郑经渡台,继承其父的延平王位,既是明郑政权的代表,也是台湾的主人。他具有较强烈的主人公意识。如他能关心民生,有苦旱求雨之作,天未降雨,便自我罪责。其《祈雨未应自罪三章》其一曰:“祈雨不来心未虔,皆繇予罪深如渊。昊苍若悯万黔苦,早赐飞云触石天。”[3]753他有享受歌舞的特权,如《东楼宴舞》:“缈缈高楼笑语香,娇姿双舞白霓裳。酒阑忽听凌云曲,宛若流泉洗醉狂。”[3]755他还能有人伺候出游,如《和柯仪宾侍游潜苑咏》。而其他渡台人员,无论是否做官,纵然官任道台,也都难以摆脱宦游客台的角色。作客他乡,自然带有他者的眼光。这是郑经与其他渡台人员的本质区别。作为主人,他不能带有他者猎奇的眼光来看待自己的土地和子民,更不能放大所治地区的荒蛮落后,愚昧无知,而应该适应、习惯这一切,并努力发现其优长,弱化其短处。《东壁楼》吟咏其住处:“高楼远峙白云边,绿海环城动碧涟。孤渚彩霞生画阁,一江明月度渔船。朱帘斜卷盘波日,玉槛横栖出岫烟。听政余闲觉寂寞,寄情山水墨翰筵。”[3]712-713前六句写景高华富贵,俨然王家气象,末联“听政”二字体现了他的延平王身份。王者身份注定他不能把东壁楼写得简陋寻常。
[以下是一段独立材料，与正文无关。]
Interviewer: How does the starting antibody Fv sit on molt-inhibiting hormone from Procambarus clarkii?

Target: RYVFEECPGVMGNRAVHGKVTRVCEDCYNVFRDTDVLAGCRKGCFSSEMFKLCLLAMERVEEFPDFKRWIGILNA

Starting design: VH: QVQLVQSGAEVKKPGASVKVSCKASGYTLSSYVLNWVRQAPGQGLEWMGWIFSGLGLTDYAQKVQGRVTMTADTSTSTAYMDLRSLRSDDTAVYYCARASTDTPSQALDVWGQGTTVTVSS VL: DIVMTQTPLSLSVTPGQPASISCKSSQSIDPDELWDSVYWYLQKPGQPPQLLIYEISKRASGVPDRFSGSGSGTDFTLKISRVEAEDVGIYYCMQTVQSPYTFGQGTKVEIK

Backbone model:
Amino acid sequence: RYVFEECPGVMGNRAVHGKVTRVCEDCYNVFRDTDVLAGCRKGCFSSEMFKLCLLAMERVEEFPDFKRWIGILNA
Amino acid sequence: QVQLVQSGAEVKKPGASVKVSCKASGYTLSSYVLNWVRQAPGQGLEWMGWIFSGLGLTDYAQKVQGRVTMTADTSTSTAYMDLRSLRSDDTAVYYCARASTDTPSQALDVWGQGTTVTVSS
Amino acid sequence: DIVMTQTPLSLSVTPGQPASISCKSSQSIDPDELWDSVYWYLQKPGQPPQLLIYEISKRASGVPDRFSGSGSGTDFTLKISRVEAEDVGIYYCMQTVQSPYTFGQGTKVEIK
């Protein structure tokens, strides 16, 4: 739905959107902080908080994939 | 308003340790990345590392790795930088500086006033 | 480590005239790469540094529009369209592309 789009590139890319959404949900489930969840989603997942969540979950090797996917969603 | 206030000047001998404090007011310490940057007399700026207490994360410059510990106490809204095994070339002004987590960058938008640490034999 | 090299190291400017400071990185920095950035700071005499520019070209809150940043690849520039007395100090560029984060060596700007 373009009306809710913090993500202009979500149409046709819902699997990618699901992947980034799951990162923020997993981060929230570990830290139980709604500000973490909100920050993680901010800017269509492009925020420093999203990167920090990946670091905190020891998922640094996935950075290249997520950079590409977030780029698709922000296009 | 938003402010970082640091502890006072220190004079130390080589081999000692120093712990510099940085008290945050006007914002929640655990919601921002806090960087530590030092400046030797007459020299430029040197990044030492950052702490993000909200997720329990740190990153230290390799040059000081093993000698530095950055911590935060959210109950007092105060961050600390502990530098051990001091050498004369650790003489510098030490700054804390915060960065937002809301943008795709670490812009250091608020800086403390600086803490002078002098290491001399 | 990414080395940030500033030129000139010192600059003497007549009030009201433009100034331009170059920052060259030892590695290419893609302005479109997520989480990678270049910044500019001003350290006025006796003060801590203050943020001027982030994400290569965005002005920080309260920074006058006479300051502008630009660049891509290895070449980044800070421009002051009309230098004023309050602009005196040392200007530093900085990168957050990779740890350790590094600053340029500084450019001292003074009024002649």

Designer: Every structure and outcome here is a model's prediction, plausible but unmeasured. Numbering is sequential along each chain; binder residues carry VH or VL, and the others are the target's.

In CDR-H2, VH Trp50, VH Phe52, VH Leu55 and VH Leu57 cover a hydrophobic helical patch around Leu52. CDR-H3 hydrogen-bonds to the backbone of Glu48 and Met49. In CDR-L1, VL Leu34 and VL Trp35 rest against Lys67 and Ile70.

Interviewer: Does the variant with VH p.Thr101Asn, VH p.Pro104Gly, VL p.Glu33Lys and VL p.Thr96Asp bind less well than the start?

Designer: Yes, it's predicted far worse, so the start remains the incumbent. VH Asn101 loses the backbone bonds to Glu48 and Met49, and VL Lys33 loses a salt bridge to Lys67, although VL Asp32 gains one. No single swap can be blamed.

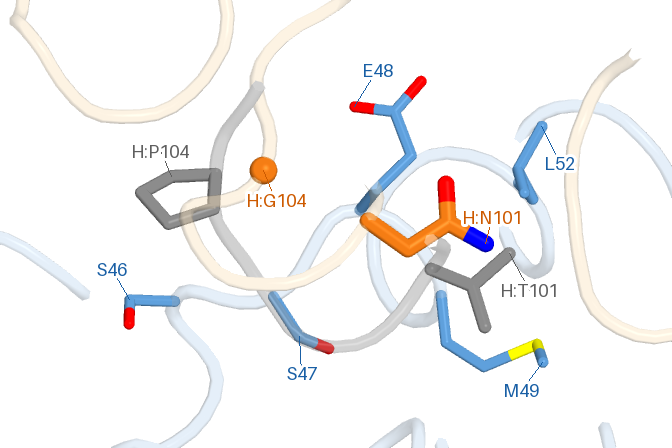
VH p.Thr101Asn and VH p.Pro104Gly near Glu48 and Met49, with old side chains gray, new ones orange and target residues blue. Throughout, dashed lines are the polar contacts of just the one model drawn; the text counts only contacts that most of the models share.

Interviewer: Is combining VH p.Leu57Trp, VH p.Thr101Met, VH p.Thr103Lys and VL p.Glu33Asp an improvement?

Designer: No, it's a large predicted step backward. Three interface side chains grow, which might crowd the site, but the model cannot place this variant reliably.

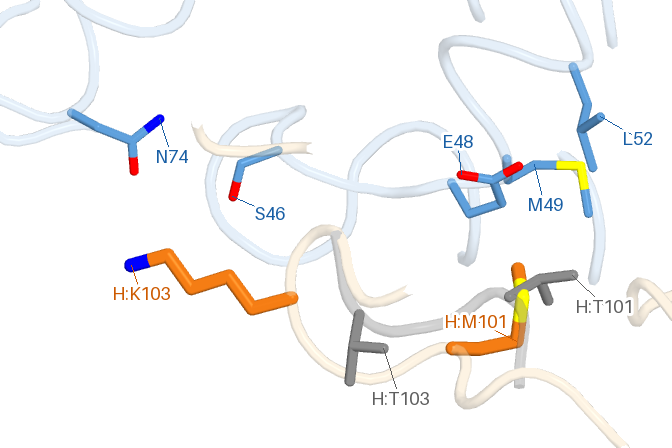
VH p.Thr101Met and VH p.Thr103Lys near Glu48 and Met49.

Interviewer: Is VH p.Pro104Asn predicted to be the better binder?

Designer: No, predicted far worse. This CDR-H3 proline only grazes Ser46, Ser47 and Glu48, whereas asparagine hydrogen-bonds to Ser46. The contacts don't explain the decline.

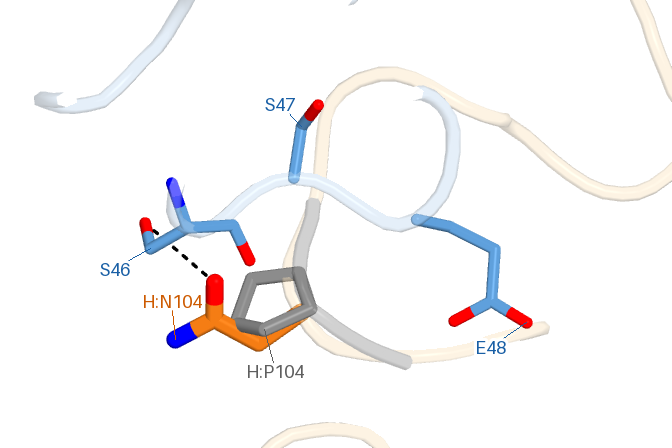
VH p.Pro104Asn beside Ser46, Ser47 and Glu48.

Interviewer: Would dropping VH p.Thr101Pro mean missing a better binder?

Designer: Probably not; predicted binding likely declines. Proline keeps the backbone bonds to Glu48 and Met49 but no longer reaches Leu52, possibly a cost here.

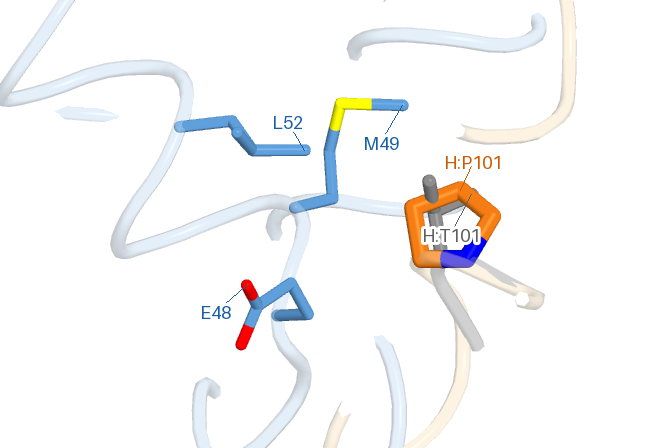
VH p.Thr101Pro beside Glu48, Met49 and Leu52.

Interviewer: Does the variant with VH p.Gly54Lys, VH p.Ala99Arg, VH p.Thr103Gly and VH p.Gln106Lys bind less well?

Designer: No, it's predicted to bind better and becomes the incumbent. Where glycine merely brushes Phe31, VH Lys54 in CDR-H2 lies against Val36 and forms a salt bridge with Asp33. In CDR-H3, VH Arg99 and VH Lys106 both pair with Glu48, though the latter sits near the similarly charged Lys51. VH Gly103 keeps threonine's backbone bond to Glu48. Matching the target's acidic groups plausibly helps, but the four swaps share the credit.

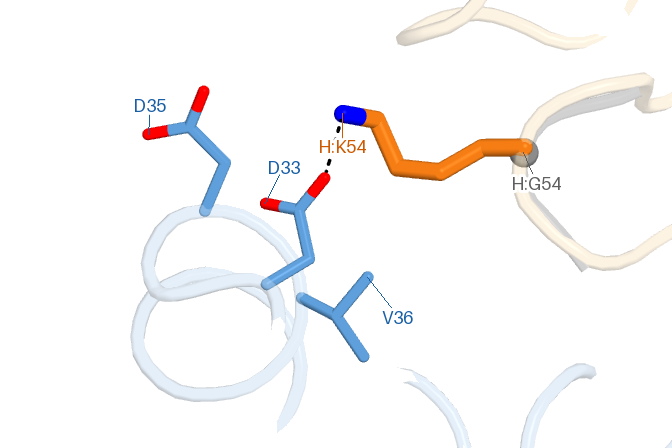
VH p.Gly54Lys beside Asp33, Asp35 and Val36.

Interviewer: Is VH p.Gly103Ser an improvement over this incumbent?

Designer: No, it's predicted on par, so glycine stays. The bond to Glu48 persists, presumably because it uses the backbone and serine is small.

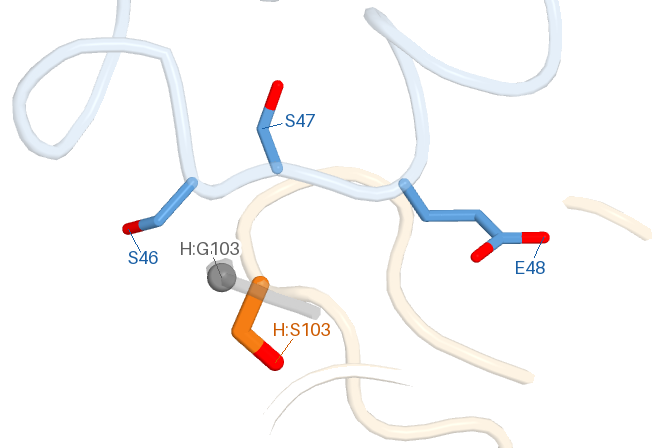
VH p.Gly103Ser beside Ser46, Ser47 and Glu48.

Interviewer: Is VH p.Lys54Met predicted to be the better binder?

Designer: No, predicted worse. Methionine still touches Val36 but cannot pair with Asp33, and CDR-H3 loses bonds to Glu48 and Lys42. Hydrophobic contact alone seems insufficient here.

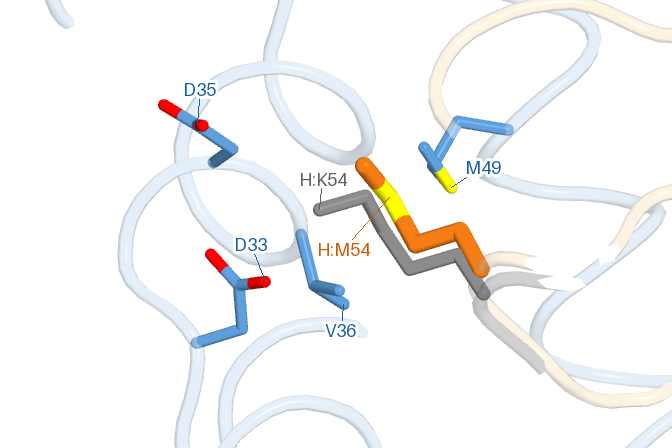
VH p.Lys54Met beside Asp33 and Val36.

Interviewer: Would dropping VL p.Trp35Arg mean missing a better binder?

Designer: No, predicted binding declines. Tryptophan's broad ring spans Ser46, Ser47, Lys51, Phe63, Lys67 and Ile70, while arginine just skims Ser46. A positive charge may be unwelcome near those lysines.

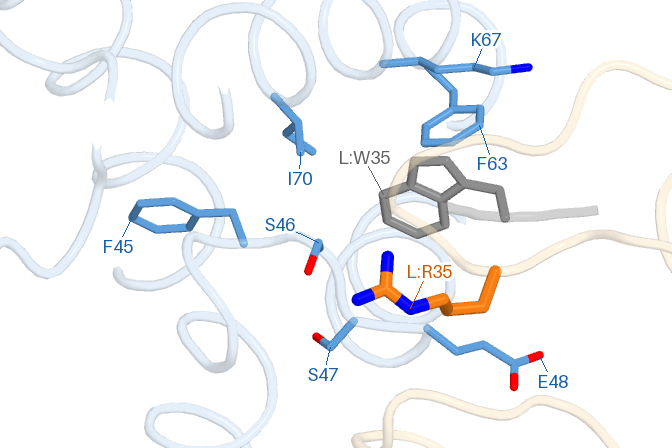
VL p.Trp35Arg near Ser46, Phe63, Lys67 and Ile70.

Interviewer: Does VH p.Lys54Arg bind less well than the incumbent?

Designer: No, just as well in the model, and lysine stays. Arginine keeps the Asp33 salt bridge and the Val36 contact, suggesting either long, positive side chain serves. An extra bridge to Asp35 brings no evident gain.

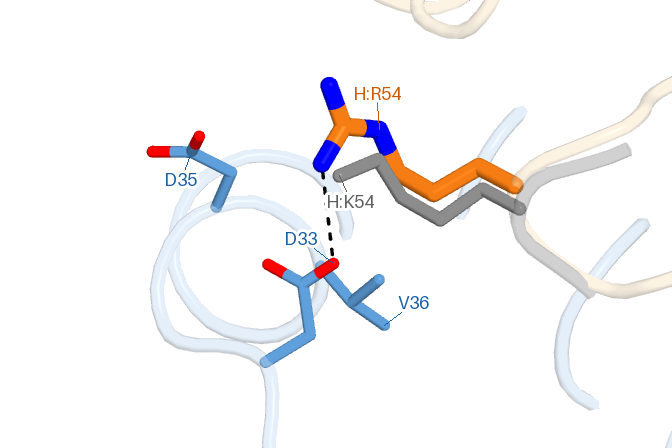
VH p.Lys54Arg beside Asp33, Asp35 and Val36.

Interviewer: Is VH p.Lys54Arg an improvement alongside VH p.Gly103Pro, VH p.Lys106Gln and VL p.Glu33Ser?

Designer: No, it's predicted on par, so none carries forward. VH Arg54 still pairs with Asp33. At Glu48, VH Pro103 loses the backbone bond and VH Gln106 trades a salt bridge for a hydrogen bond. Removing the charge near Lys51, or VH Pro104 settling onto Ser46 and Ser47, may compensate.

同时,郑经拥戴南明政权,又是明王朝的臣子。《题东壁楼景自叙》曰:“西郭楼台近水滨,青山白云相与邻。试问阁中谁隐者,昔日先朝一汉臣。”[3]751先朝指明王朝,“汉臣”突出与满族政权的区别。他以“先朝汉臣”自居,把自己当成是明王朝隐居在台湾的一个大臣,期待有朝一日能回到明王朝。《自叹自想》云:“渡海东来忽几秋,勋名未遂不胜愁。卧龙犹复待云雨,有日高飞遍九州。”[3]752他希望能反清复明,颇有些壮怀激烈的情绪。《悲中原未复》曰:“胡虏腥尘遍九州,忠臣义士怀悲秋。既无博浪子房击,须效中流祖逖舟。故国山河尽变色,旧京宫阙化成丘。复仇雪耻知何日,不斩楼兰誓不休。”[3]704这种“先朝汉臣”角色及其背后的大一统思想,强化了台湾与明政权的关联,使得他将台湾视为明政权的一部分,从而有意将台湾与内陆一体化。在这种意识的支配下,郑经自然有意淡化台湾的地域性差异,更加注重与内陆的一致性。他一再以唐人写景诗句为题,选择性描写那些与内陆相同的台湾风光,忽略那些陌生化的对象,就是这种“先朝汉臣”意识的产物。爱用唐诗为题,题写习见景色,与少写台湾独特风情,正是一体两面。他的《江山非故园》说得明白:
绿海波流西复东,新城瑞气绕帘栊。故园深趣犹堪赏,旧国中宵还入梦。舞罢更残常耿耿,醉余胆苦自忡忡。江山景色虽然异,风月清辉万里同。[3]711
他在台湾思念故乡,梦回故园,梦醒之后,看看身边景象,顿感“江山非故园”,认识到此处景象与故园的诸多不同,但他并没有将不同之处写出来,而是跳出具体景象,反用杜甫《日暮》“风月自清夜,江山非故园”之意,以“风月清辉万里同”来消弭差异,类似“山川异域,风月同天”之意,体现了存同去异的文化心理。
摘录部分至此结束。